Task objective. Transcribe word for word the lines below from the line with "The target is the hybrid" through the line with "Folding the sequences", ends included.

Listed entries.
--- START ---
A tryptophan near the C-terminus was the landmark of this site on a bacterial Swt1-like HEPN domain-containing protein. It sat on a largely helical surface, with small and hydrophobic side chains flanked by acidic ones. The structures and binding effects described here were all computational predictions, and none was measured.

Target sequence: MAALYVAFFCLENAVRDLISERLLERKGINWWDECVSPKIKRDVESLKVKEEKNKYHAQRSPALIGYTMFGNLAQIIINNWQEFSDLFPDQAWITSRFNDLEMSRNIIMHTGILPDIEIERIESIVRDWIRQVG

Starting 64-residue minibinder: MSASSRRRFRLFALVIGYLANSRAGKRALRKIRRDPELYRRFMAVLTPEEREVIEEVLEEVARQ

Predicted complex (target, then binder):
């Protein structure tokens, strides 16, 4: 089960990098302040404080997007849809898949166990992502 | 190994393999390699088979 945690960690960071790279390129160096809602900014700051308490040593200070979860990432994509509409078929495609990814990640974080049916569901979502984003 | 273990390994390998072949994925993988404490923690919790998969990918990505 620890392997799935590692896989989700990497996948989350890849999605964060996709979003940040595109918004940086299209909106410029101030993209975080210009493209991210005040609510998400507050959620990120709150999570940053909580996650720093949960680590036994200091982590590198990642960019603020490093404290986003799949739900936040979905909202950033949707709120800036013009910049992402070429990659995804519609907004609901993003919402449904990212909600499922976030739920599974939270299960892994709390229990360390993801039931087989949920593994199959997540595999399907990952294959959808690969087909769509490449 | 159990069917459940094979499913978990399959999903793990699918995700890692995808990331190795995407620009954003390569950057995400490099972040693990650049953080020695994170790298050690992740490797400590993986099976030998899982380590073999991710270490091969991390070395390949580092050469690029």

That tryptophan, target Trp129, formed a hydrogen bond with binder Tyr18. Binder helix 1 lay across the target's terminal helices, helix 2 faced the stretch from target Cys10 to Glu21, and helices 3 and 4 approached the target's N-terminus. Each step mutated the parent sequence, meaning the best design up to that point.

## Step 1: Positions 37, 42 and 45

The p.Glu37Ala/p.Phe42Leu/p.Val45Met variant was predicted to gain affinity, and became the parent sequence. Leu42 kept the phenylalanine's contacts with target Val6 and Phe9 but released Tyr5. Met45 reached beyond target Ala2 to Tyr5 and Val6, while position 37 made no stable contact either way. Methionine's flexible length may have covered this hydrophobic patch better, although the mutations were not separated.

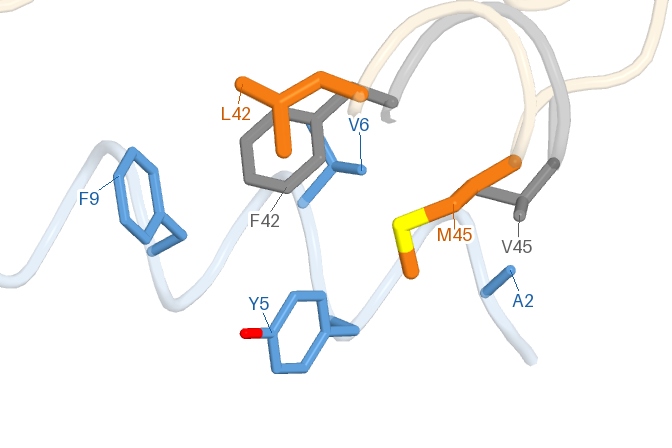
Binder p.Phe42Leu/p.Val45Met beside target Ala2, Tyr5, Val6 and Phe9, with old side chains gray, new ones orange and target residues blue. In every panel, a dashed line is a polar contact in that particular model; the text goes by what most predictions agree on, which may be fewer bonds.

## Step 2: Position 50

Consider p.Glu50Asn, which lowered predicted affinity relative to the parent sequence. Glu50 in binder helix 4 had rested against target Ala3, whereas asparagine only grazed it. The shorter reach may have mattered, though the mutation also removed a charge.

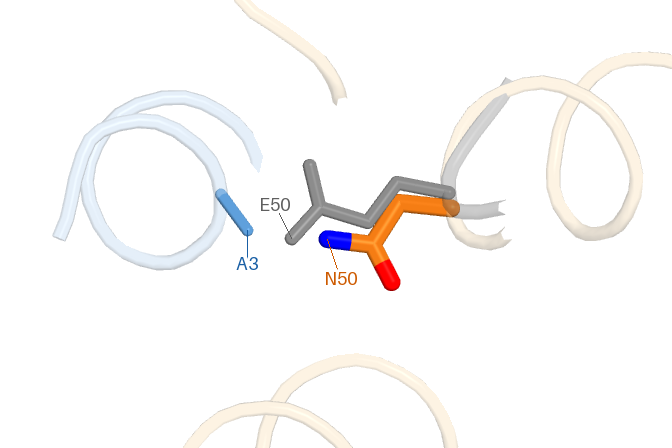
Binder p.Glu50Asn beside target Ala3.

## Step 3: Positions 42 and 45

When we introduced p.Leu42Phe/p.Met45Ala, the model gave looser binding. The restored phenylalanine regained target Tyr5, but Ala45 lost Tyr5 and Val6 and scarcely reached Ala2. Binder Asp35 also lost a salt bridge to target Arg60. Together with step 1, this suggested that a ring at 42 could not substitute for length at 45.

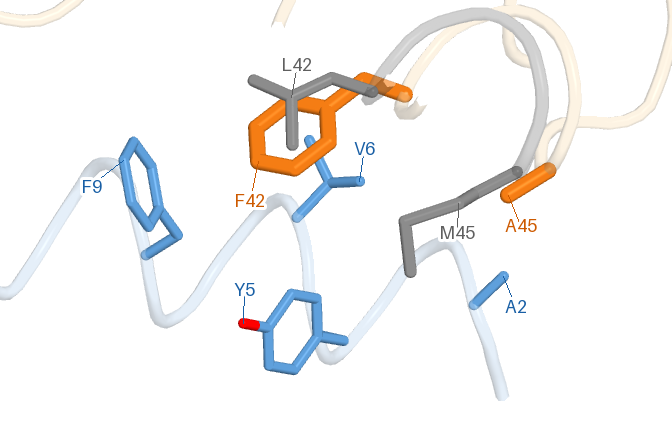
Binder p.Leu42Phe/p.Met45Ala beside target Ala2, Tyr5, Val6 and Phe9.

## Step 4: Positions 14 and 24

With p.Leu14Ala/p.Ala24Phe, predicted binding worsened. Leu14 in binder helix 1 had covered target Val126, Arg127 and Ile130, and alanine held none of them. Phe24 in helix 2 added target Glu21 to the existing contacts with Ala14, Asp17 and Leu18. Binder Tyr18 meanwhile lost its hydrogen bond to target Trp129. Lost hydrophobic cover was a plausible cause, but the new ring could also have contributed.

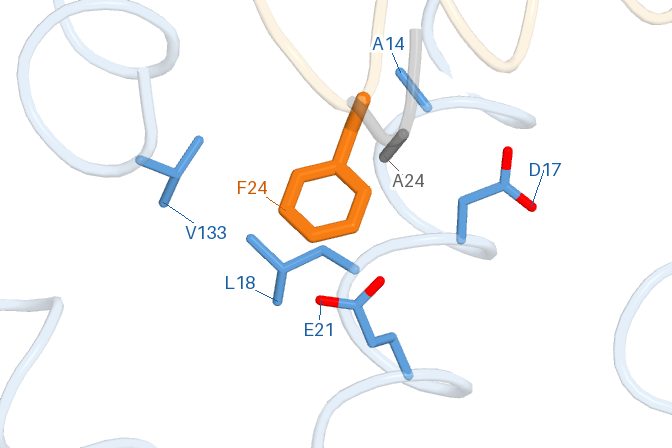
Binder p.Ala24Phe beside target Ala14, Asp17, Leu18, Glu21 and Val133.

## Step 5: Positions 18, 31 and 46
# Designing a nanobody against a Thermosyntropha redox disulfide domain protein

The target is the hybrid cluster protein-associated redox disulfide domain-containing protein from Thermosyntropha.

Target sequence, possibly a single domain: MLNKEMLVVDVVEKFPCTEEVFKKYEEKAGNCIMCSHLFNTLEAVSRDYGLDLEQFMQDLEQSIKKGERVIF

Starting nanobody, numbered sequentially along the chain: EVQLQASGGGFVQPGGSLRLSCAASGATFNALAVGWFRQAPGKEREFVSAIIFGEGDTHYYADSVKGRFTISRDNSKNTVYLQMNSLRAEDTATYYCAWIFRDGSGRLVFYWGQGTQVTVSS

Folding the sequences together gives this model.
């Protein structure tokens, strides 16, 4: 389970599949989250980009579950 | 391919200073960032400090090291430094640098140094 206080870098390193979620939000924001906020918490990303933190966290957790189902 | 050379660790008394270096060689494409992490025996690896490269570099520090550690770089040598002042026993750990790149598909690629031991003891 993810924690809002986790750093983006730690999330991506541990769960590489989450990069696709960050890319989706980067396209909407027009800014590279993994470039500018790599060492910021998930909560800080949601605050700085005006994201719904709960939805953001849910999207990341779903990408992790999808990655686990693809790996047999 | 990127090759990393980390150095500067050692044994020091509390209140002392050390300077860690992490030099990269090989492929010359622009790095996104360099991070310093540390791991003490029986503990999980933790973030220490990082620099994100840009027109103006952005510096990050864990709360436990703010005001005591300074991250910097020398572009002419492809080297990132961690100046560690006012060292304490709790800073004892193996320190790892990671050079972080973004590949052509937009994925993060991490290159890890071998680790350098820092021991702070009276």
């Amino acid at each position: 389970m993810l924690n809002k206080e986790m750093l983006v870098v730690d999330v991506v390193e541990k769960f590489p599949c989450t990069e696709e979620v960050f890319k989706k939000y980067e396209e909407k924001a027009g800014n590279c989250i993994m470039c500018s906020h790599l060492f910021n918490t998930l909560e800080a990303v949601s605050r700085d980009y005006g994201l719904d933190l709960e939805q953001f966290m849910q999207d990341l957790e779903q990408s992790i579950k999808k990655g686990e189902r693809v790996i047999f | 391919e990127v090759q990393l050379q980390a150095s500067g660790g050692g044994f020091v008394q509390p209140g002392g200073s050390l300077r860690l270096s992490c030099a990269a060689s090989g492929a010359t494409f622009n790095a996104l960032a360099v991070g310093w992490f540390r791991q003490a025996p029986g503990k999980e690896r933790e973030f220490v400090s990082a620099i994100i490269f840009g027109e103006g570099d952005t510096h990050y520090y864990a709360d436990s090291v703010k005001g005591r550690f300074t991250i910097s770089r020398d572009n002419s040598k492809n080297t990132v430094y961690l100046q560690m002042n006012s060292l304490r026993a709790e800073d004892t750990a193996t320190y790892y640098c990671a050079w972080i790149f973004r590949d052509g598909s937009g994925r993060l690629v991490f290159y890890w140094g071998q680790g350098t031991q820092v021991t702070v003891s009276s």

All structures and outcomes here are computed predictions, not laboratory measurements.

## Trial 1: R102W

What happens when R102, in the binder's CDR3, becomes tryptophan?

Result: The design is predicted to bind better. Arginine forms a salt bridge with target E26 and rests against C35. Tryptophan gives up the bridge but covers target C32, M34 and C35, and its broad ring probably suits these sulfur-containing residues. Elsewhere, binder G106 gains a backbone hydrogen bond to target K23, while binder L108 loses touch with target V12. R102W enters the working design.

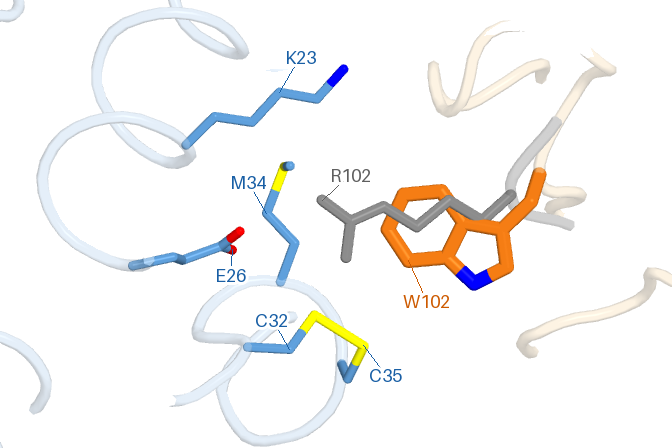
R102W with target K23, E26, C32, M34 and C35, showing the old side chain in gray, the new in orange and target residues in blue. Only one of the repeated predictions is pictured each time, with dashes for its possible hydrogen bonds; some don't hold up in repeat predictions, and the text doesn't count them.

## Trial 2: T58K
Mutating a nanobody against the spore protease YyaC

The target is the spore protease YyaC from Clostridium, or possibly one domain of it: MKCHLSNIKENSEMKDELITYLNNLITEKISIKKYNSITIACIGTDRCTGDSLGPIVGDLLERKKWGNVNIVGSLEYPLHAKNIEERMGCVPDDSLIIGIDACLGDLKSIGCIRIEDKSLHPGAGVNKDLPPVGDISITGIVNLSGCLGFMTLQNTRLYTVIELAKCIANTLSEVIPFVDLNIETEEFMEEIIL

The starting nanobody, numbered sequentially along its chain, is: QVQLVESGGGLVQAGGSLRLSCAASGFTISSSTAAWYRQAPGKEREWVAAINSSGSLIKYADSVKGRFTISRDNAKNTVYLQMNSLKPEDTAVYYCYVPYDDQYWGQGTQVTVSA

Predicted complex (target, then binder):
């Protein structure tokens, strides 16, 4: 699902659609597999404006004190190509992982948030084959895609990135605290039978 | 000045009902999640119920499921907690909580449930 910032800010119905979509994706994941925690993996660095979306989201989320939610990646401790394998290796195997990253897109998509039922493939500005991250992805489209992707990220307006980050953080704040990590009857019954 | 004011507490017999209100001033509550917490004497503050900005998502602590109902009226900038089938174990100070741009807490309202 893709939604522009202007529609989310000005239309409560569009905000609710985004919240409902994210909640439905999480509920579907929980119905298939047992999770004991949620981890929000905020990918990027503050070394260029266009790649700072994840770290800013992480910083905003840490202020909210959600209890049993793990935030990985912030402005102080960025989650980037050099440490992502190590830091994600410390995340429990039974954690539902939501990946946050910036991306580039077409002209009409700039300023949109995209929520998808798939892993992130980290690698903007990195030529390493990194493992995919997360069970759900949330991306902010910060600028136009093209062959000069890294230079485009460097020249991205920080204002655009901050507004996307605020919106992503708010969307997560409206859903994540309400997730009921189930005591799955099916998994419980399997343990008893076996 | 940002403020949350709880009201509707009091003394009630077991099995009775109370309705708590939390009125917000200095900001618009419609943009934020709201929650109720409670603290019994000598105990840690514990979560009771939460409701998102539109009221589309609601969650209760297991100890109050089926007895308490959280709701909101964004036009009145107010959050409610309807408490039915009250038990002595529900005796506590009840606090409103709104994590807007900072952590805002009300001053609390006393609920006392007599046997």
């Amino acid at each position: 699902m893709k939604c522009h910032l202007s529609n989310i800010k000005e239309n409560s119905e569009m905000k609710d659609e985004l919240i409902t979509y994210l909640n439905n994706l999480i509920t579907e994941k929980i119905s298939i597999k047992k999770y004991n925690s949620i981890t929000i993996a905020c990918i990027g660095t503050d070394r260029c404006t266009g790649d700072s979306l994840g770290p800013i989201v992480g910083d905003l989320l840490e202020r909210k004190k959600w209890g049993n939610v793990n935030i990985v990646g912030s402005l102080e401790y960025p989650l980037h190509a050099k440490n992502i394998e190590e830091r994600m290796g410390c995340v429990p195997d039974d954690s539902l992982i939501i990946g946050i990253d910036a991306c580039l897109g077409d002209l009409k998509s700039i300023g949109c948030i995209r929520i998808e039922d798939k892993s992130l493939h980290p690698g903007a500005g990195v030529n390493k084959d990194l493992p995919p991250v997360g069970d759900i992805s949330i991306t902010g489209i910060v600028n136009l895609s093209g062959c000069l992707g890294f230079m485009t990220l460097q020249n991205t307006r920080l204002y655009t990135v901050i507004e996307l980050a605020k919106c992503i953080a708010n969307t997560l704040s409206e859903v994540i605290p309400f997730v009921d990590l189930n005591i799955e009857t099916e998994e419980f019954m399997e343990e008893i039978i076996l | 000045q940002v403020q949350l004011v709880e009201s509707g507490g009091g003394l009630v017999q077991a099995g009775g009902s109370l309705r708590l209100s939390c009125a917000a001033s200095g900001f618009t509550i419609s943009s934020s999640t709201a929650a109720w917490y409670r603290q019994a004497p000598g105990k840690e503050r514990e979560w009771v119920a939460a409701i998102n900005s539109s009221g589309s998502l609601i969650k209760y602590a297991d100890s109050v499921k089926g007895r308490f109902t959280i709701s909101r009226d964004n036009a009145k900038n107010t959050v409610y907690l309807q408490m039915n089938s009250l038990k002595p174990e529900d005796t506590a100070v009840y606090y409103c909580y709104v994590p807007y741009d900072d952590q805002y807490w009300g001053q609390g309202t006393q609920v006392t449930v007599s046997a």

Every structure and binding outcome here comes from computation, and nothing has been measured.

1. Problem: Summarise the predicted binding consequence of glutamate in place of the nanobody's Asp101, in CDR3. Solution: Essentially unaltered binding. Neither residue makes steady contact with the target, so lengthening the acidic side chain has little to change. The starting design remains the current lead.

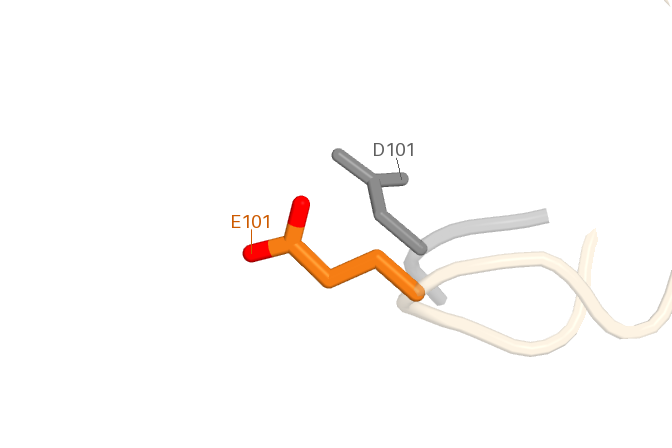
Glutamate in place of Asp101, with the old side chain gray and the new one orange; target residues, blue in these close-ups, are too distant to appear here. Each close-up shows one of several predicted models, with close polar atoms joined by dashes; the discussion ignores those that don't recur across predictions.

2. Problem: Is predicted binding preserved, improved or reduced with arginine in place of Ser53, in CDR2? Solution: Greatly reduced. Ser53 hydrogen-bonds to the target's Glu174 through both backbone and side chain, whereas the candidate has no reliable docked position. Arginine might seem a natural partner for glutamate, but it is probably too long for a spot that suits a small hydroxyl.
--- END ---
Exercise result.
The target is the hybrid cluster protein-associated redox disulfide domain-containing protein from Thermosyntropha.

Target sequence, possibly a single domain: MLNKEMLVVDVVEKFPCTEEVFKKYEEKAGNCIMCSHLFNTLEAVSRDYGLDLEQFMQDLEQSIKKGERVIF

Starting nanobody, numbered sequentially along the chain: EVQLQASGGGFVQPGGSLRLSCAASGATFNALAVGWFRQAPGKEREFVSAIIFGEGDTHYYADSVKGRFTISRDNSKNTVYLQMNSLRAEDTATYYCAWIFRDGSGRLVFYWGQGTQVTVSS

Folding the sequences together gives this model.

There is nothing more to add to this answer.